Throughout the development process, tradeoffs were made that affected cost and program quality. The strategy used to code this program was based on preserving quality at the lowest cost.
Implementation and support. This program is designed for students to selflearning process through the case in front of a large group class or seminar, at which the case was discussed. Visual information (algorithms, examples, theory, algorithmic problems) from this case can help in the process of self-learning.
Since this project was to be included in the textbook, implementation issues were addressed at the analysis stage. At an early stage, it was found that the program should work on the network (cloud service). This eliminated any distribution problems. The code was documented as the program was developed and archived on cloud storages, etc. The modeling will be used in the planning process of the educational process over the next few years. At this time, it is expected that the product will be evaluated.
Comments and Lessons Learned. If the project team had been able to concentrate on the Cloud tasks resolves. The period resulted in personnel turnover. It also meant that multiple people fulfilled one role and pure progress are lost sometimes. For example, there was more than one manager developer. This turnover and role duplication reinforces the need for good project documentation. Good documentation decreases the amount of time required for a new person to understand the work that had been completed and shortens the learning curve, thereby reducing costs.
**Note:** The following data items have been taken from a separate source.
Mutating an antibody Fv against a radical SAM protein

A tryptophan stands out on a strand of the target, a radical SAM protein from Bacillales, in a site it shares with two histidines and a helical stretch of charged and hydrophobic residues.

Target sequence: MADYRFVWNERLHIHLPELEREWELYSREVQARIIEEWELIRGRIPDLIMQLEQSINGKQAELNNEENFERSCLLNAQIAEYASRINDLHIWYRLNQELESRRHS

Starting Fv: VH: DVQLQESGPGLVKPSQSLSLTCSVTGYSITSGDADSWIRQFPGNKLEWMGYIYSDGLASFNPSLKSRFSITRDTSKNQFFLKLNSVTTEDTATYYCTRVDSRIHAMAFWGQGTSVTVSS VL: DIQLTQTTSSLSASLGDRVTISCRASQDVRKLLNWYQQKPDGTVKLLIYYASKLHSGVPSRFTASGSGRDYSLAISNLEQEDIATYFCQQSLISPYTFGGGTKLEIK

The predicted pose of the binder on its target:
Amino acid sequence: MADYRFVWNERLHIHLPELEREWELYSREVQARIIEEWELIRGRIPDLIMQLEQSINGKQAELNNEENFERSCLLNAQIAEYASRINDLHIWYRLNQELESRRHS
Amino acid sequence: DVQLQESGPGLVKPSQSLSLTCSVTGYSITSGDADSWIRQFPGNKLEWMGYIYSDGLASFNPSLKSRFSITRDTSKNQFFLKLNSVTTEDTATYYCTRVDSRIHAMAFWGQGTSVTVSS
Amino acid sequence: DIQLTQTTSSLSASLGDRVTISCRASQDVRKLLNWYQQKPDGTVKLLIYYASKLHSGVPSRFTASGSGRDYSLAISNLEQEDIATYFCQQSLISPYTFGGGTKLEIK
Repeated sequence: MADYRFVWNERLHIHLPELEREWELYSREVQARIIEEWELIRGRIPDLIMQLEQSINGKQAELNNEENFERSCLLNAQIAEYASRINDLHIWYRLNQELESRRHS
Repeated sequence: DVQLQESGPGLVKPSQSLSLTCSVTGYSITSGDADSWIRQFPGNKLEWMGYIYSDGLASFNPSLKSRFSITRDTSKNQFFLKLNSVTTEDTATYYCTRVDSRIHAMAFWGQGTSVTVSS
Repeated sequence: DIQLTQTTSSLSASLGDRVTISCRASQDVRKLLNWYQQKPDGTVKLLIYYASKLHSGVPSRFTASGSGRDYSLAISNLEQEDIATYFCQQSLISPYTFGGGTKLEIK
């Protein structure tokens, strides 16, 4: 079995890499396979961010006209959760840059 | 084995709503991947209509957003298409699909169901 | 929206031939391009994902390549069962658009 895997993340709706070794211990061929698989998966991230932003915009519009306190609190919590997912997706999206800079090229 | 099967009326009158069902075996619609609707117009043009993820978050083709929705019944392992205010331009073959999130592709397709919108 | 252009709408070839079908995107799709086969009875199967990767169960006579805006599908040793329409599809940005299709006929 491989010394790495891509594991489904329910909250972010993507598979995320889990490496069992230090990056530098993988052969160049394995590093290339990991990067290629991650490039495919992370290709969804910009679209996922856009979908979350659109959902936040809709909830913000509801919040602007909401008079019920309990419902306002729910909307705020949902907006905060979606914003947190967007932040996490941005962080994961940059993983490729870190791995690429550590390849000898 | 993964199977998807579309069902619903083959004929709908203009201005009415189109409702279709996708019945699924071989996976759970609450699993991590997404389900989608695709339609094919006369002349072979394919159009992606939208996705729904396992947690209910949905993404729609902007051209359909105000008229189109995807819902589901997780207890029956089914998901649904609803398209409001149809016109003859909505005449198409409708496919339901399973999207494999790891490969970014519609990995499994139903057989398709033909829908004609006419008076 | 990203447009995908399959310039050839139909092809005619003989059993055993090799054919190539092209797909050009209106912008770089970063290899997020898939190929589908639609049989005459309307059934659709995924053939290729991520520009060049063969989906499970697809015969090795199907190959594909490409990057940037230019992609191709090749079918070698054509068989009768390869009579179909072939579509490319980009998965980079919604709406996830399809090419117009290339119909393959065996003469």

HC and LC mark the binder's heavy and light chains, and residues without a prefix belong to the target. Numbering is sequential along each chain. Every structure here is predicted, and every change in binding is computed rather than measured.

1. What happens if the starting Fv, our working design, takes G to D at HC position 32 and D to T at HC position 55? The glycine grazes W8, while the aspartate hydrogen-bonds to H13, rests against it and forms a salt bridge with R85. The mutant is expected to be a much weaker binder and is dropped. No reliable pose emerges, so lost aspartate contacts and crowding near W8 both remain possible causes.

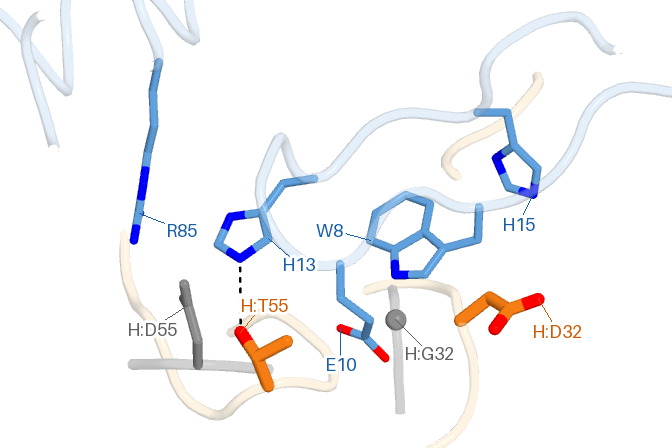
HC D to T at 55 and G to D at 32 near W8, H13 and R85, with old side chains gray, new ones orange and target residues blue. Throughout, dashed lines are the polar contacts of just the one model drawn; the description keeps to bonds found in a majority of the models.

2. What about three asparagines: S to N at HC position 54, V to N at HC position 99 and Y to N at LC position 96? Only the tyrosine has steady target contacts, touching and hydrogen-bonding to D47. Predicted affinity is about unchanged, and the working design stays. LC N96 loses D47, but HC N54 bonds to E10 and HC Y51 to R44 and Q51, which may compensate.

The potential of educational programs to improve the educational process for students is no longer a matter of dispute. The software provides graphical representations that allow students to focus on concepts and model problems that they could not learn before.
For programmers, software development has progressed to such an extent that it is relatively easy to write a program. This is the content of the program and the presentation format, which require most of the development time. Educational software is a growing market. As students and schools buy more computers, the demand for software will continue to grow. Improvements in the software, such as the Windows environment and other hardware, will continue to affect the types of programs developed.
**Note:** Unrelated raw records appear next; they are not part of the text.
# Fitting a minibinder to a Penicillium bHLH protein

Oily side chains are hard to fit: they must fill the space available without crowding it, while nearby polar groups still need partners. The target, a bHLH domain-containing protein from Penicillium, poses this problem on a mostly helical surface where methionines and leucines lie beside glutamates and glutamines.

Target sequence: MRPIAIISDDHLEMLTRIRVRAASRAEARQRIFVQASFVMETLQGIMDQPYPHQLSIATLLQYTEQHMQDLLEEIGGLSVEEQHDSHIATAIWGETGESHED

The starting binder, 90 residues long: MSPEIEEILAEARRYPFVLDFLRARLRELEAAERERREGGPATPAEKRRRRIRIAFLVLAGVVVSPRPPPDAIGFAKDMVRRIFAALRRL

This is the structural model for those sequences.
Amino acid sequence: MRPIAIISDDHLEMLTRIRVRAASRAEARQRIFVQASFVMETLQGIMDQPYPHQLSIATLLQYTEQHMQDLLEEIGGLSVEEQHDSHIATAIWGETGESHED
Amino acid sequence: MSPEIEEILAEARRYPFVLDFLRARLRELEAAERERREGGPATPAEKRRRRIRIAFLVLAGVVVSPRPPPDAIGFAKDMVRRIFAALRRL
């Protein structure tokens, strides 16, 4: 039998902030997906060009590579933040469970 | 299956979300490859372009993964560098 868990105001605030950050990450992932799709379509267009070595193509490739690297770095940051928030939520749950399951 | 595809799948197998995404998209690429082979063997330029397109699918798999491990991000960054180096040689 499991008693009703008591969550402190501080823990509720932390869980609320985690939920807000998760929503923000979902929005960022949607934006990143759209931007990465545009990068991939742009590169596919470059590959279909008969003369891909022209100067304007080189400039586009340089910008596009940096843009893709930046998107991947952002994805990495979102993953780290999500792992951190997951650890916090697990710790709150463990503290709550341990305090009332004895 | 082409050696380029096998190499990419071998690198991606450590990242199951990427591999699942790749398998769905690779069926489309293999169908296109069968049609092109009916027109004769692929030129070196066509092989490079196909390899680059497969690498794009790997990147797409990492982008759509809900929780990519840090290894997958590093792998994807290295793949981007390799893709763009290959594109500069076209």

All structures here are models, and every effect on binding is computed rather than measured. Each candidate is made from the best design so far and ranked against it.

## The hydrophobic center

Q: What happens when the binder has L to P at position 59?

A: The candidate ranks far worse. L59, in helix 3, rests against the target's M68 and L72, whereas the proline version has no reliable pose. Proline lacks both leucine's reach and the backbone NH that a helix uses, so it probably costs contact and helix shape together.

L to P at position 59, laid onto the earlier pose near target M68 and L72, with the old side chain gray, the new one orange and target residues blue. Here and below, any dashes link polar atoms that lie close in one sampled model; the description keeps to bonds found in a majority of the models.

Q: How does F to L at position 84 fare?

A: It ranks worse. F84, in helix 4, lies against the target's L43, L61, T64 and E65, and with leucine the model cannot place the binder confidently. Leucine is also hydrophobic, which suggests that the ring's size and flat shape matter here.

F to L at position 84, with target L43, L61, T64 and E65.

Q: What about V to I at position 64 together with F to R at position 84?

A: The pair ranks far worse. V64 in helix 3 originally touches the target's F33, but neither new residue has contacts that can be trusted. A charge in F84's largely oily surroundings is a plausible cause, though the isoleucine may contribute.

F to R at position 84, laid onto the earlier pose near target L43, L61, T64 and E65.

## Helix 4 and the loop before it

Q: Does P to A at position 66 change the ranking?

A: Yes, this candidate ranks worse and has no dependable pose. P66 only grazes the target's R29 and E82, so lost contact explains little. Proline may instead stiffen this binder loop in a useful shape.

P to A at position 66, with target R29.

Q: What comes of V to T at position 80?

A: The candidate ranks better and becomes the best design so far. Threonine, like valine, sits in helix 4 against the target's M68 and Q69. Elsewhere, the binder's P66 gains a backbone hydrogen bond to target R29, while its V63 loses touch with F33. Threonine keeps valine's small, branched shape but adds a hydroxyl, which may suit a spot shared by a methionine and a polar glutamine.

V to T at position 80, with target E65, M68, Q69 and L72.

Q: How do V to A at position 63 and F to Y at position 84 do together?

The development of high-quality educational software is a multiphase process that requires a wide range of skills [8]. In this article, we were attempt to briefly describe the six steps in the development of educational software. That is why, in this article, we were focused on organizational and technical-organizational aspects. Careful analysis and planning are important to the success of the project. Time must be invested at an early stage in a complete and thorough design. Too much rush will inevitably lead to a less effective product or wasted during development. Development includes a number of activities that all must be carried out in a coordinated manner. Planning for implementation, maintenance, and final evaluation should occur early in the development process, rather than wait for completion. The above is should not be forgotten. The combination of all these phases will increase the likelihood of high quality of the project.
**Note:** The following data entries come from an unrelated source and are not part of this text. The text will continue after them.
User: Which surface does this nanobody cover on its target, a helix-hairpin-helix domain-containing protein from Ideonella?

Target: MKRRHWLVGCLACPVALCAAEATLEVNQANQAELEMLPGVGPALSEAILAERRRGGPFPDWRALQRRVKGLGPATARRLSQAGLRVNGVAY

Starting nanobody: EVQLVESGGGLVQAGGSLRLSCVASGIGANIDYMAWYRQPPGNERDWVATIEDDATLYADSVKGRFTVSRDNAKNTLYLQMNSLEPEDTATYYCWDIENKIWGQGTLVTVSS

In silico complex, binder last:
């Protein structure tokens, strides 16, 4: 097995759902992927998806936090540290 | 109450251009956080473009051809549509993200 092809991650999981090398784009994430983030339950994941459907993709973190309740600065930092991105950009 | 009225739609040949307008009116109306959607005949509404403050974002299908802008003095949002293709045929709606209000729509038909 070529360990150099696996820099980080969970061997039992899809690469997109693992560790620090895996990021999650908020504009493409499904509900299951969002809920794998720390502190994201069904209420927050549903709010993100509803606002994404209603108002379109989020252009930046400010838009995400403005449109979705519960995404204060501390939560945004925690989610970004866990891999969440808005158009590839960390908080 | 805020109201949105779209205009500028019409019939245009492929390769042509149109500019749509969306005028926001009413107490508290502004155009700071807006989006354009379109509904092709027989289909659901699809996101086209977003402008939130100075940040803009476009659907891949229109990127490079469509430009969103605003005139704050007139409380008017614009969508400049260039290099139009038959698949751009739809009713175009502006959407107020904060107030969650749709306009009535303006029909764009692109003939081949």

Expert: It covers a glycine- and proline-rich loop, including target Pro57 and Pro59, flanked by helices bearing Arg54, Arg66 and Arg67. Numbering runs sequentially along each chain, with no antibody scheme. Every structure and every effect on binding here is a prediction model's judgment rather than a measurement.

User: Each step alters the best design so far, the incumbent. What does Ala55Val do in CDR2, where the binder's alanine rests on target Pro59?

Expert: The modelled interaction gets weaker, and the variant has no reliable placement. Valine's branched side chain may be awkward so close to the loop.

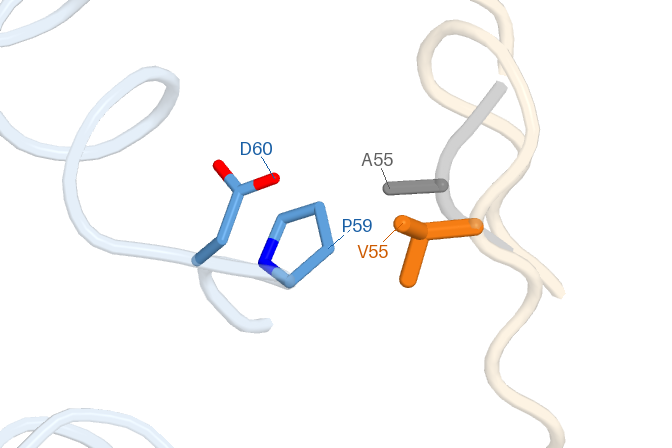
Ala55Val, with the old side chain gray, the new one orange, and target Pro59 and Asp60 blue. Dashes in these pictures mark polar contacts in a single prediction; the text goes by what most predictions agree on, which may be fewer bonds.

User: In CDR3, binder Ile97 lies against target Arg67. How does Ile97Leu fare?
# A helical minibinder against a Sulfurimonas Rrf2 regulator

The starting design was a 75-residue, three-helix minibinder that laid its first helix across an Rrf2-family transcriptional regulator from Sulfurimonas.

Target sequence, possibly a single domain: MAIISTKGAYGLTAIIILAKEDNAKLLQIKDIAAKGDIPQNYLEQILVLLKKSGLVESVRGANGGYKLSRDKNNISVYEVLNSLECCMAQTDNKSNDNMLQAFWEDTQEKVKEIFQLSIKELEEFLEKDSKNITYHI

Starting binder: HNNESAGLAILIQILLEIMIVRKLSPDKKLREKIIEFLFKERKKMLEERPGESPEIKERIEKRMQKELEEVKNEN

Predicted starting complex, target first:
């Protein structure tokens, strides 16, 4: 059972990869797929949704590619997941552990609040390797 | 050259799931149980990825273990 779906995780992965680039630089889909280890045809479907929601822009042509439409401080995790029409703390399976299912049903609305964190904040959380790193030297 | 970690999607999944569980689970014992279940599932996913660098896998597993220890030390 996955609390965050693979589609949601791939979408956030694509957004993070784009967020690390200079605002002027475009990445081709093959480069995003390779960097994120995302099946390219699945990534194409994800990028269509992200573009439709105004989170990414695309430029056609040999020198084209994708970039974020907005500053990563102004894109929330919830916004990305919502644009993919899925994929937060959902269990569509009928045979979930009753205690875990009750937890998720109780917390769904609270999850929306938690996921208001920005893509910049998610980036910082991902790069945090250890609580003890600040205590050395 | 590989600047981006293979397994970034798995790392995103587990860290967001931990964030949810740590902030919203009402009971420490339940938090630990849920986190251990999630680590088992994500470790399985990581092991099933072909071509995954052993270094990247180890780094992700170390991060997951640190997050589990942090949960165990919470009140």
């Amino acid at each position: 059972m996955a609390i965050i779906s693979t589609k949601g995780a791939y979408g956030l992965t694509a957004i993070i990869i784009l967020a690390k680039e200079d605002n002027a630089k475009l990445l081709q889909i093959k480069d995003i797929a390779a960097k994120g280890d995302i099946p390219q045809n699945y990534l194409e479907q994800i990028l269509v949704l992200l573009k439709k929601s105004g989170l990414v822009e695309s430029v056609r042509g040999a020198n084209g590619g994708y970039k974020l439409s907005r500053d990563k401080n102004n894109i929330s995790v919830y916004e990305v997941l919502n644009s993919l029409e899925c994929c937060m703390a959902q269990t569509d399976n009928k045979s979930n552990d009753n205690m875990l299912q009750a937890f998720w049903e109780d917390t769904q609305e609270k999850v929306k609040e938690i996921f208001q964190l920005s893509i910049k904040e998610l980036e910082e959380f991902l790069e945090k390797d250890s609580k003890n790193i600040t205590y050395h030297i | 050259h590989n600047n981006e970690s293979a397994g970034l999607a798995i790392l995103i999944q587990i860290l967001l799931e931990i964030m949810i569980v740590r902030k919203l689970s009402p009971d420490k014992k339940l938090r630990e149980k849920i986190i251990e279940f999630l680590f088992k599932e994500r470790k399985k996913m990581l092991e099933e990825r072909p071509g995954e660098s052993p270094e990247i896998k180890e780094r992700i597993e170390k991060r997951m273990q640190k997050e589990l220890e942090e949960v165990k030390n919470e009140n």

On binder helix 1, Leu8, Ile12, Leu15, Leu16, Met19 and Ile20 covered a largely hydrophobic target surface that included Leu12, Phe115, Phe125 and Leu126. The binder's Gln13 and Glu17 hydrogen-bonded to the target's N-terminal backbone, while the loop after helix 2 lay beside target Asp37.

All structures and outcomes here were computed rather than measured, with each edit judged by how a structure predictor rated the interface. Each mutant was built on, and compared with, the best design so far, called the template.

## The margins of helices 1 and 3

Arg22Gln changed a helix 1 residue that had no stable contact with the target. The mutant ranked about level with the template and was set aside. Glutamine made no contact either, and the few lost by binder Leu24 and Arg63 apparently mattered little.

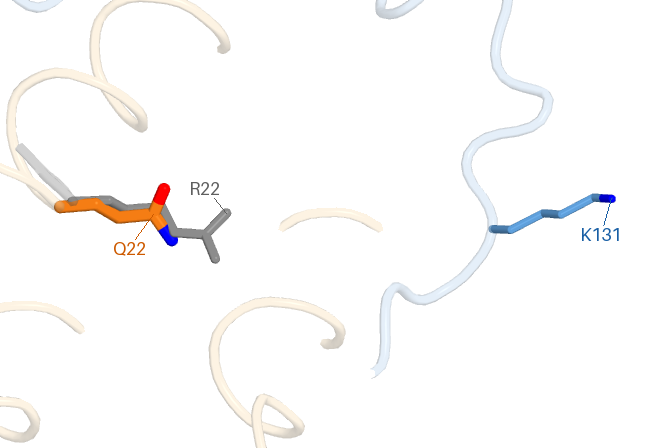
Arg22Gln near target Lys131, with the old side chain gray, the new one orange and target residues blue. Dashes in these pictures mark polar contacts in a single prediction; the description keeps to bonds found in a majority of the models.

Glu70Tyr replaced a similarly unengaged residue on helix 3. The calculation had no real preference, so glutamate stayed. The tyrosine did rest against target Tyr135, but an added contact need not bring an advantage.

Many teachers can learn enough about software development for creating simple educational programs. Nevertheless, the wide range of knowledge necessary to fulfill the development tasks described in this article makes it difficult to create effective educational software that fully utilizes modern technologies. Again, we emphasize the quality of teaching. Of course, a small team has experience in several areas, while a large team of teachers, course designers, multimedia artists, programmers and evaluators will naturally have more experience. All teams of developers of educational programs, regardless of their size and qualifications, must recognize their shortcomings, and to develop a better product, consider the possibility of outsourcing work in which they are least qualified. The practical result should always be the same: do what is necessary to create the highest quality academic experience for students.